--- PROBLEM DETAILS ---
Wherever the word "transferase" occurs in the listing, copy the whole line.

--- ENTRIES SHOWN ---
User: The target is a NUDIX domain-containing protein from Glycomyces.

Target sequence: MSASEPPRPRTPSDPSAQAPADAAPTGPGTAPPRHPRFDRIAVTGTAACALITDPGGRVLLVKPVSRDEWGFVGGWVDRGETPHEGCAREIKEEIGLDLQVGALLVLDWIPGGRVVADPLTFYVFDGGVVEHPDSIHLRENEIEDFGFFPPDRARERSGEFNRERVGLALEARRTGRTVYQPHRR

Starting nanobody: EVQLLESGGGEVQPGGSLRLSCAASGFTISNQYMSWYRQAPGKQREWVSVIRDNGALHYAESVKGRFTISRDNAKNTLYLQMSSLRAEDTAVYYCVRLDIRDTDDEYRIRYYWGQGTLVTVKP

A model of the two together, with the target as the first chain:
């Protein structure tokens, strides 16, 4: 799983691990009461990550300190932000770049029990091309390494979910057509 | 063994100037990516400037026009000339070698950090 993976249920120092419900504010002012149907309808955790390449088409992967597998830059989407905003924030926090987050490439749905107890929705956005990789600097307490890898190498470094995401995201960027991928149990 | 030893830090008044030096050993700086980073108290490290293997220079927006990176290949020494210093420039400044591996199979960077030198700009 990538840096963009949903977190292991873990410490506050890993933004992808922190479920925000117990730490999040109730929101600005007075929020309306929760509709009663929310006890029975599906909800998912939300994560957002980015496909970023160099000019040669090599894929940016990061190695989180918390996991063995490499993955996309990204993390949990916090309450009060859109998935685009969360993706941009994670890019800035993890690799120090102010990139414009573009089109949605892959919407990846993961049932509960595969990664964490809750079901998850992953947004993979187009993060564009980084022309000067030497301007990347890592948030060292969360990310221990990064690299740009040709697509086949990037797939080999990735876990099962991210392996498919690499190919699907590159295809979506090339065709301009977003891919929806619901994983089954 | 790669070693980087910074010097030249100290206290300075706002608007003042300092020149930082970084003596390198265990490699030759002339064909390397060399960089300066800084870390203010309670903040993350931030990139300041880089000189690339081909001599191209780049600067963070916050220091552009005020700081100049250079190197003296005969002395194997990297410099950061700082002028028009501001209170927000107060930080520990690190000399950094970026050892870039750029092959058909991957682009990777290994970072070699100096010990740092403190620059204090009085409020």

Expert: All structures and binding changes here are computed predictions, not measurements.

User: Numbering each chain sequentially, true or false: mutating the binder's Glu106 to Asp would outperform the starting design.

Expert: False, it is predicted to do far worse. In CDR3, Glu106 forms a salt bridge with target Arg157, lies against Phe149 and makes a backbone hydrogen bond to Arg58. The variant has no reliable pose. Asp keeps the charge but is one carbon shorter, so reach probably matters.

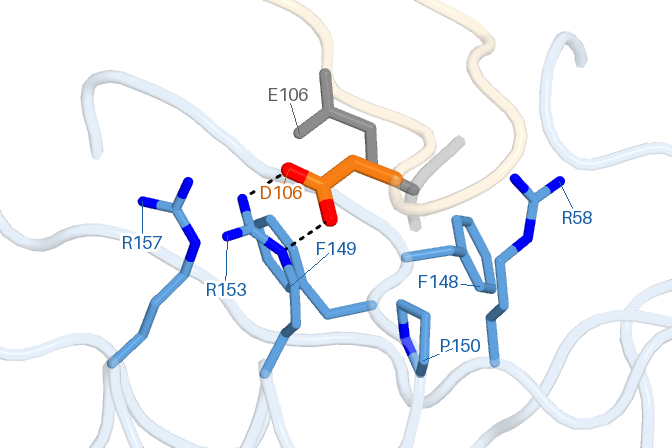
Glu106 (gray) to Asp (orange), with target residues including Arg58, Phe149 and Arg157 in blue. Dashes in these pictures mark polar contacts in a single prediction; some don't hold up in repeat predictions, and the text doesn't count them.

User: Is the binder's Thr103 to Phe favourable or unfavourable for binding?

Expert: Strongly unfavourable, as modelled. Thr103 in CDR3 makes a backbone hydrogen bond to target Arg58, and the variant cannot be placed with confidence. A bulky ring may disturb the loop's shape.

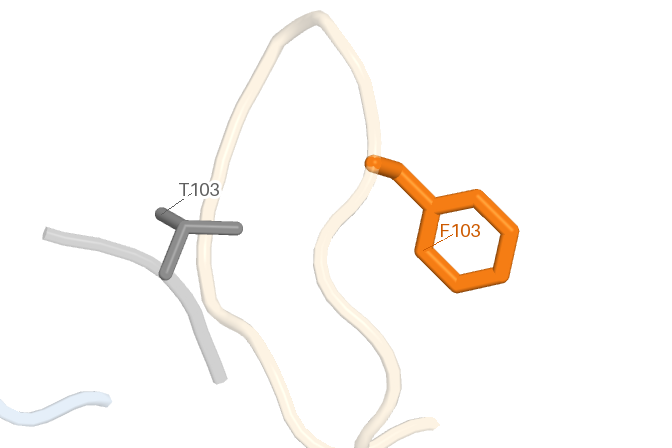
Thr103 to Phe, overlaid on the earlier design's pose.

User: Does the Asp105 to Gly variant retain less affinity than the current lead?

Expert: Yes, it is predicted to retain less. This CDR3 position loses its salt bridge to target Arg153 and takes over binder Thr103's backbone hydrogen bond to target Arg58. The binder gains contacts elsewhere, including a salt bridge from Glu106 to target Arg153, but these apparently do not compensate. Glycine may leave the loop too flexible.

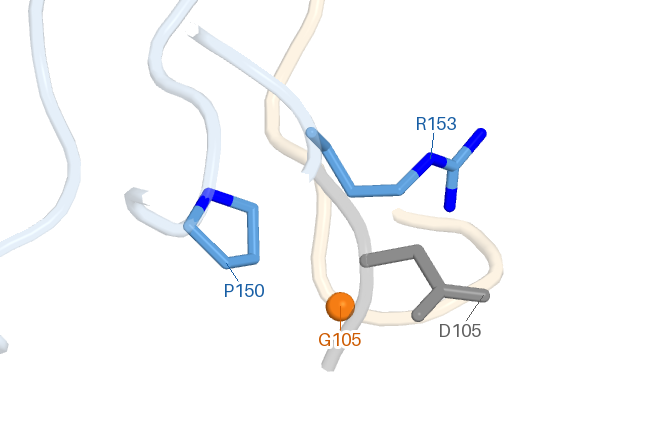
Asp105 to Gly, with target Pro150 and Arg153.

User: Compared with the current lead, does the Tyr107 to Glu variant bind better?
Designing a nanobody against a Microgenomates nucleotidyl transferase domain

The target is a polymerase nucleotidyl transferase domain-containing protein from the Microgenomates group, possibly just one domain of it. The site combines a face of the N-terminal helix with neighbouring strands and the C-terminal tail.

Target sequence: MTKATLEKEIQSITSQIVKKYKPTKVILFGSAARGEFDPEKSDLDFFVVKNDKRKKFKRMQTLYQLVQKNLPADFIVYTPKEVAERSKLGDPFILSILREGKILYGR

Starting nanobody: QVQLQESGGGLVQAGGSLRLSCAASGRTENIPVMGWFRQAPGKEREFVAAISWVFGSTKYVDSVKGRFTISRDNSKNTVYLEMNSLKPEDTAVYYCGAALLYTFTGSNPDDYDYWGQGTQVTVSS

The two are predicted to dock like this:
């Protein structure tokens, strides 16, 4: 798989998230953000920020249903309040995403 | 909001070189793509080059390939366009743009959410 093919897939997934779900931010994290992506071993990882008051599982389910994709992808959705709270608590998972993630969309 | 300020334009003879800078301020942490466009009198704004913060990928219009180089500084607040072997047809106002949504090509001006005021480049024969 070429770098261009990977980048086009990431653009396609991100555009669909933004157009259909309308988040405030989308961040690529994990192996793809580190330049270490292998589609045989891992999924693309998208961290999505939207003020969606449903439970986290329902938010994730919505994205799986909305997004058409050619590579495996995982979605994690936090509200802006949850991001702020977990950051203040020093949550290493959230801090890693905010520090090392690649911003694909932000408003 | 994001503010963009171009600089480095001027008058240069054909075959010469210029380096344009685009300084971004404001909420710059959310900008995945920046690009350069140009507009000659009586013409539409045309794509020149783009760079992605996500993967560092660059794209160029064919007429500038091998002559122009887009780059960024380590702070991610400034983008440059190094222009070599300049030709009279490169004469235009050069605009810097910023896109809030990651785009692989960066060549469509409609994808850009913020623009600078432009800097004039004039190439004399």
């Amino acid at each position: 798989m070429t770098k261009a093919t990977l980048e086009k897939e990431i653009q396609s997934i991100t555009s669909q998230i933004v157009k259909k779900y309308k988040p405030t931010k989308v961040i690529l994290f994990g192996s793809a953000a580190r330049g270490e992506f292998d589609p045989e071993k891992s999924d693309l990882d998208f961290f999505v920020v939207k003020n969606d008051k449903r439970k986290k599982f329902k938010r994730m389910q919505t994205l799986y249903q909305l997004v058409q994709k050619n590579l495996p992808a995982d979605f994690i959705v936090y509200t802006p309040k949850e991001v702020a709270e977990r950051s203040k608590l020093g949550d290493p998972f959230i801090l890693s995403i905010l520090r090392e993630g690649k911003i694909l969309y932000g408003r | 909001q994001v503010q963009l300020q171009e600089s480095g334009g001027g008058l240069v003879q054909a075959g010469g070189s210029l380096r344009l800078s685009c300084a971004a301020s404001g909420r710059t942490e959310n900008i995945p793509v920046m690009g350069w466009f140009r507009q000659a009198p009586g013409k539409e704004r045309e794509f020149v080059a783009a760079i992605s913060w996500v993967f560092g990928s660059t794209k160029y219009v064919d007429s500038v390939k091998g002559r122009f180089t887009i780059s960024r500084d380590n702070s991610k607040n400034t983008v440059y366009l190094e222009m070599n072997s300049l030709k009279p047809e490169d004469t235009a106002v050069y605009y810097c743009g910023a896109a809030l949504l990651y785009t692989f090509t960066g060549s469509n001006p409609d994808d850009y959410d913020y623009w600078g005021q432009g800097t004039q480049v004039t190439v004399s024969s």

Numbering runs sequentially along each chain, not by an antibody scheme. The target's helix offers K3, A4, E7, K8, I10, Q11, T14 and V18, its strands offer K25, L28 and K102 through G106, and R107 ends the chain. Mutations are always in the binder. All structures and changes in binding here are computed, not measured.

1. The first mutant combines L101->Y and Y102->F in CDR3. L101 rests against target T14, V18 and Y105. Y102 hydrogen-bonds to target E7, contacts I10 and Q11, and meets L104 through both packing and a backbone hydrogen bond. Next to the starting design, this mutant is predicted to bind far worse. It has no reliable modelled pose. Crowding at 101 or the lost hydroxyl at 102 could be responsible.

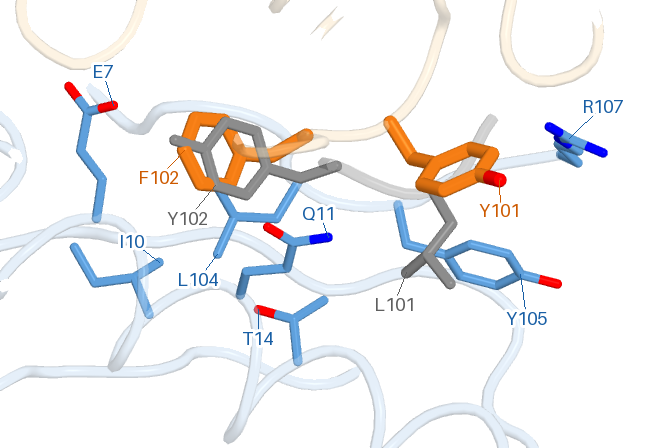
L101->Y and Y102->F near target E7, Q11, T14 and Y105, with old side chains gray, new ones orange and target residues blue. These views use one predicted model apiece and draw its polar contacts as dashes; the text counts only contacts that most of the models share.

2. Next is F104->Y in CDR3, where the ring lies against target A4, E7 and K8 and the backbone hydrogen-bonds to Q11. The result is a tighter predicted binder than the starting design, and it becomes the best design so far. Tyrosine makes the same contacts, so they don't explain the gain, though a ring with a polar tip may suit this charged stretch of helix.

--- WRITTEN SOLUTION ---
Designing a nanobody against a Microgenomates nucleotidyl transferase domain
The target is a polymerase nucleotidyl transferase domain-containing protein from the Microgenomates group, possibly just one domain of it. The site combines a face of the N-terminal helix with neighbouring strands and the C-terminal tail.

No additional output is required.